Another way to do the Reflect step is to use the “5 Why” technique created by Sakichi Toyoda, the Japanese industrialist, inventor, and founder of Toyota Industries. The method is simple: you just ask yourself Why? five times as a way of drilling down to the root issue. However, if you feel the need to use all of the “w” questions more than five times, you can—whatever works for you.

 

Step #3 Write

Step 3 is to Write. The brain makes or “writes” proteins when genes are switched on by your thinking, feeling, and choosing. When you write down what you’ve been thinking about in step 2, it consolidates memory and adds clarity to what you’re thinking about, allowing you to better see the area that needs to be detoxed or the thought that needs to be built. It essentially allows you to visualize your thoughts, bringing suppressed thoughts out of the nonconscious to be reconceptualized.

Writing brings order out of chaos by “putting your brain on paper.” If we don’t get our suppressed thoughts out, they stay rooted in our mind, causing mental and physical damage. Toxic thoughts have incorrectly folded proteins and an imbalanced electromagnetic and chemical flow with less oxygen and blood flow. They’re unhealthy and can lead to inflammation in the brain, which can cause all sorts of issues.

 

Step #4 Recheck

Step 4 is to Recheck what you’ve written. This is an editing process (pruning and grafting the tree) to check for accuracy and to find patterns in your thinking, kind of like a mental autopsy. You shift from the “why, what” to more of the “how, when” questions. This process allows you to reconceptualize the toxic thought and turn it into a new, healthy thought habit in the spirit of the kintsugi philosophy. In this step, you’ll evaluate what you’ve written in step 3 and think about the new healthy thought you want to build. You will also be able to rethink your reaction to the information, evaluating how the toxic thought you’re working on is changing, and then reconceptualizing it—little by little, day by day.

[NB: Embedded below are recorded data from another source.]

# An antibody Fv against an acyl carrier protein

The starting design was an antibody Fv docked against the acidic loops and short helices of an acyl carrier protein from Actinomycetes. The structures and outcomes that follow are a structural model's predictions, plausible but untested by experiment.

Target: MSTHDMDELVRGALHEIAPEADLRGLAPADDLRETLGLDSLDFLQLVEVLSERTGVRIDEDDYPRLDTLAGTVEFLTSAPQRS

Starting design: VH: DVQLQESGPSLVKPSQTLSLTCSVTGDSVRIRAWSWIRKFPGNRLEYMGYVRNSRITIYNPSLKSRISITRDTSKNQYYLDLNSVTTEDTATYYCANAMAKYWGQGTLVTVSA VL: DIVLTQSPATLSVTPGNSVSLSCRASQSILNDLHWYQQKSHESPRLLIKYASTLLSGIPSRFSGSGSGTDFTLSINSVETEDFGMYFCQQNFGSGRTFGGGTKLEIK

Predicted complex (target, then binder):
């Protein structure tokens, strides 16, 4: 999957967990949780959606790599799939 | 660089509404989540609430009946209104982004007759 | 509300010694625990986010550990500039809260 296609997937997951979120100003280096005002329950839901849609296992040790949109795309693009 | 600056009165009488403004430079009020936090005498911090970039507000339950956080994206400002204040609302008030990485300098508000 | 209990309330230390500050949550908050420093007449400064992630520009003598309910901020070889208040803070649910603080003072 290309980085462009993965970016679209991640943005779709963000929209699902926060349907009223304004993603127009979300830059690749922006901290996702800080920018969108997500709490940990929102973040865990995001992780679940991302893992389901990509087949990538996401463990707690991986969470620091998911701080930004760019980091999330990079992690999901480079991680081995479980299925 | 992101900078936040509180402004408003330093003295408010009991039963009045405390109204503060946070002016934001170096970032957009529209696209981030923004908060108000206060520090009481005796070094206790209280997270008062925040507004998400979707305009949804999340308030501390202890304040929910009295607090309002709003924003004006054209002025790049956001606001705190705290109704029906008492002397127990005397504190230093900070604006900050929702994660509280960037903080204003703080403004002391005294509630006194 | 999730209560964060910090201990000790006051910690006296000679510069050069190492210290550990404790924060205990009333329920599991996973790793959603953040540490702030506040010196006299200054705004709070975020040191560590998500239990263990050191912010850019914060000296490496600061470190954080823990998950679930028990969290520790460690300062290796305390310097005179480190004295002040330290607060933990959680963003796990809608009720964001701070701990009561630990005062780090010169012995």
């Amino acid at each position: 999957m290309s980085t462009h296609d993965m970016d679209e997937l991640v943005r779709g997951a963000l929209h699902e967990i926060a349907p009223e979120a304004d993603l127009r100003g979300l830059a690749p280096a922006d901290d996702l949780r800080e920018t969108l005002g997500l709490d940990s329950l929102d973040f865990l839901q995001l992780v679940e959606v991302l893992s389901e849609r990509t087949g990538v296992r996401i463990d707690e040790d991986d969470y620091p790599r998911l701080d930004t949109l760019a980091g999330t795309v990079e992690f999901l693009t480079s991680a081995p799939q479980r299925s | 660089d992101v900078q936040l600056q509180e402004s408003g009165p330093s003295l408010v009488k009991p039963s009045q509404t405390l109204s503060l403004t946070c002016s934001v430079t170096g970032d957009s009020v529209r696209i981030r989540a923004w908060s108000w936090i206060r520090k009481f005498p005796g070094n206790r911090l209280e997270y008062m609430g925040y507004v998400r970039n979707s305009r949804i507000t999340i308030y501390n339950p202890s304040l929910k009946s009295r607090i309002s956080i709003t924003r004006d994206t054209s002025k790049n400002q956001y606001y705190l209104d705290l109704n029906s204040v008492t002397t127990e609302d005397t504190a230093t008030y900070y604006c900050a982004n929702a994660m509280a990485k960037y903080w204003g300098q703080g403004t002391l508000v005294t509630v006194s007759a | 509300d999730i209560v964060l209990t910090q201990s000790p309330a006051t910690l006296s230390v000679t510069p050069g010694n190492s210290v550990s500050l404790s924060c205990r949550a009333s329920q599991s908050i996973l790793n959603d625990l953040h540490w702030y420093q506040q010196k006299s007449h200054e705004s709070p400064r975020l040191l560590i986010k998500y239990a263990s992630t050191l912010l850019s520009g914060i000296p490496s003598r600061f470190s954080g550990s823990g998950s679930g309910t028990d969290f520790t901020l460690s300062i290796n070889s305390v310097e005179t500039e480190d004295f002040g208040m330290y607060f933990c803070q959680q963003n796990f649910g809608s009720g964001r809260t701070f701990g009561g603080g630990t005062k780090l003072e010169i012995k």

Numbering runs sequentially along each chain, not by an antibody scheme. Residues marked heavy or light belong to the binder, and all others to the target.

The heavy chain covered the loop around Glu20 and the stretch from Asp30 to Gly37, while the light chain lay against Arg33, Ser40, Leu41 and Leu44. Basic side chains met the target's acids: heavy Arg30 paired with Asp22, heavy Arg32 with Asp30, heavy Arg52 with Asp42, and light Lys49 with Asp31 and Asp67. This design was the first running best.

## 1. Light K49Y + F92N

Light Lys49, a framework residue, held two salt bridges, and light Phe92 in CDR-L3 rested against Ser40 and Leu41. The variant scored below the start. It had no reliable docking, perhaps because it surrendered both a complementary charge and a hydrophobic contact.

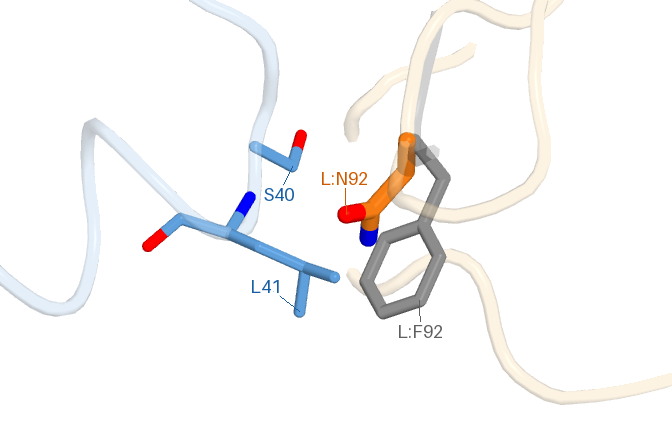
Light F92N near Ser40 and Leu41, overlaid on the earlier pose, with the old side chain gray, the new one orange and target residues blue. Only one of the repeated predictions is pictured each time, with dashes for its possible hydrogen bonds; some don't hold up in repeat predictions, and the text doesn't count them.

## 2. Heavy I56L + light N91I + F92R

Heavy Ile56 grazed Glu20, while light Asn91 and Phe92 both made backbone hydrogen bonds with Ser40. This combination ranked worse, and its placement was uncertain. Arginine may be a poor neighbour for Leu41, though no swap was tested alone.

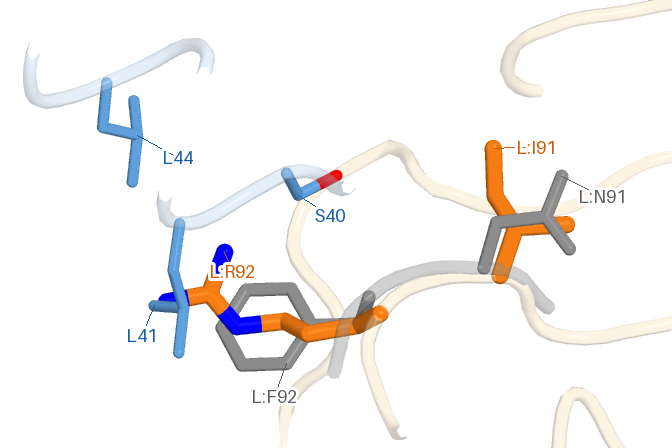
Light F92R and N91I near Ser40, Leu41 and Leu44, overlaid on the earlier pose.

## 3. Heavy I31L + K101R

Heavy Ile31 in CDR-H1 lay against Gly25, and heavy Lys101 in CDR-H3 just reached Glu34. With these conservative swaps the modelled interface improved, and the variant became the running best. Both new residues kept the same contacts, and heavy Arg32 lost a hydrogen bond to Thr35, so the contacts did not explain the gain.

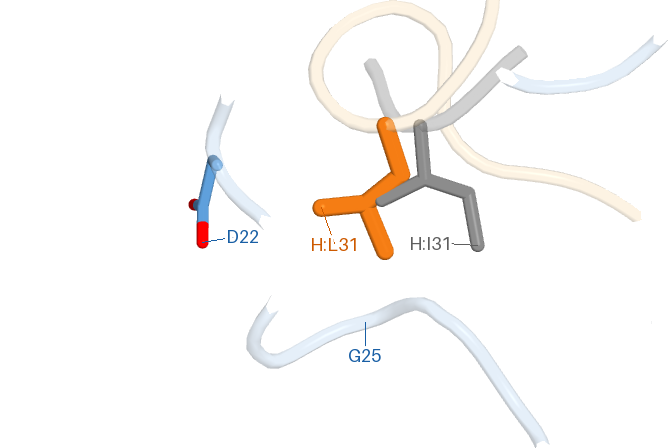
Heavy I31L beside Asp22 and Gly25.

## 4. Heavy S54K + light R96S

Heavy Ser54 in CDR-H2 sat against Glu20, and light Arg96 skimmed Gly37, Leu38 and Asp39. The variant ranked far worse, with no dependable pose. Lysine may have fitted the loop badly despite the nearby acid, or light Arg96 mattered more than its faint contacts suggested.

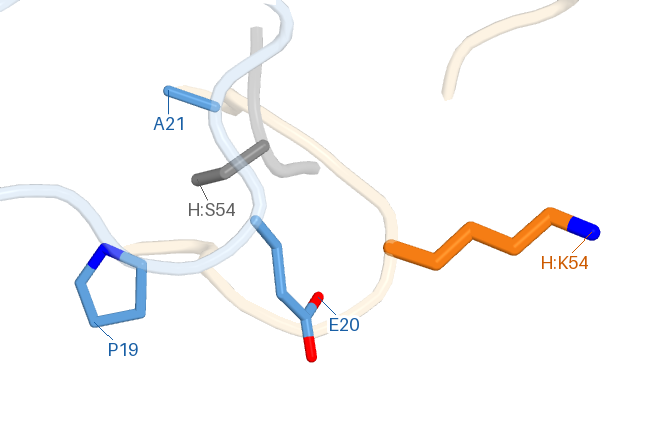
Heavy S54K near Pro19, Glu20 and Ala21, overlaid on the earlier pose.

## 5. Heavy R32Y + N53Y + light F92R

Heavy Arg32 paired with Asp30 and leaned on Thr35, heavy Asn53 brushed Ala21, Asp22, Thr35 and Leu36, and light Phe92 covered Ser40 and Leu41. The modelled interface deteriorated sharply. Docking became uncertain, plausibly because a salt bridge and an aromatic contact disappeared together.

Some questions to guide you as you do this step include:

  • What am I experiencing physically? Is there a pattern? How is this linked to the information and feelings of the thought?
  • What are the patterns of the information in my thoughts? How can I reconceptualize this information?
  • What feelings are attached to the information in the thought? What patterns do I see? How can I reconceptualize these feelings?

 

Step #5 Reach

Step 5 is Active Reach. This is where you practice, apply, and teach what you’ve been working on. An Active Reach is the action you do during the day to practice the reconceptualized thought, and it comes from the Recheck step. You decide what the action is each day as you work through the 5 Steps. It’s meant to be simple, quick, efficient, and easy to apply. It could be a breathing exercise or a simple statement you say to remind yourself what you learned from the first four steps during that particular day. It can be as simple as “practice not saying if only today.”

You can do the same Active Reach as the previous day or a brand-new Active Reach; that’s completely up to you. The Active Reach step is essential; change requires action, not just information. Application is essential to growth—it’s practice, and practice makes perfect.

Some questions to guide you as you do this step include:

  • What is my physical trigger?
  • What is my reconceptualized information?
  • What are my reconceptualized feelings?

 

Final Word

When we wake up in the morning, our first priority should be to get our mind into the right mental space for the day, not to catch up on social media or see what is happening on the news. How we spend the first few minutes of the day is incredibly important, because it can set the tone for the rest of the day.

How you use your mind to manage your mind is so incredibly important. It is the foundation of a happy and healthy life because it helps you make the choices that lead to a happy and healthy life.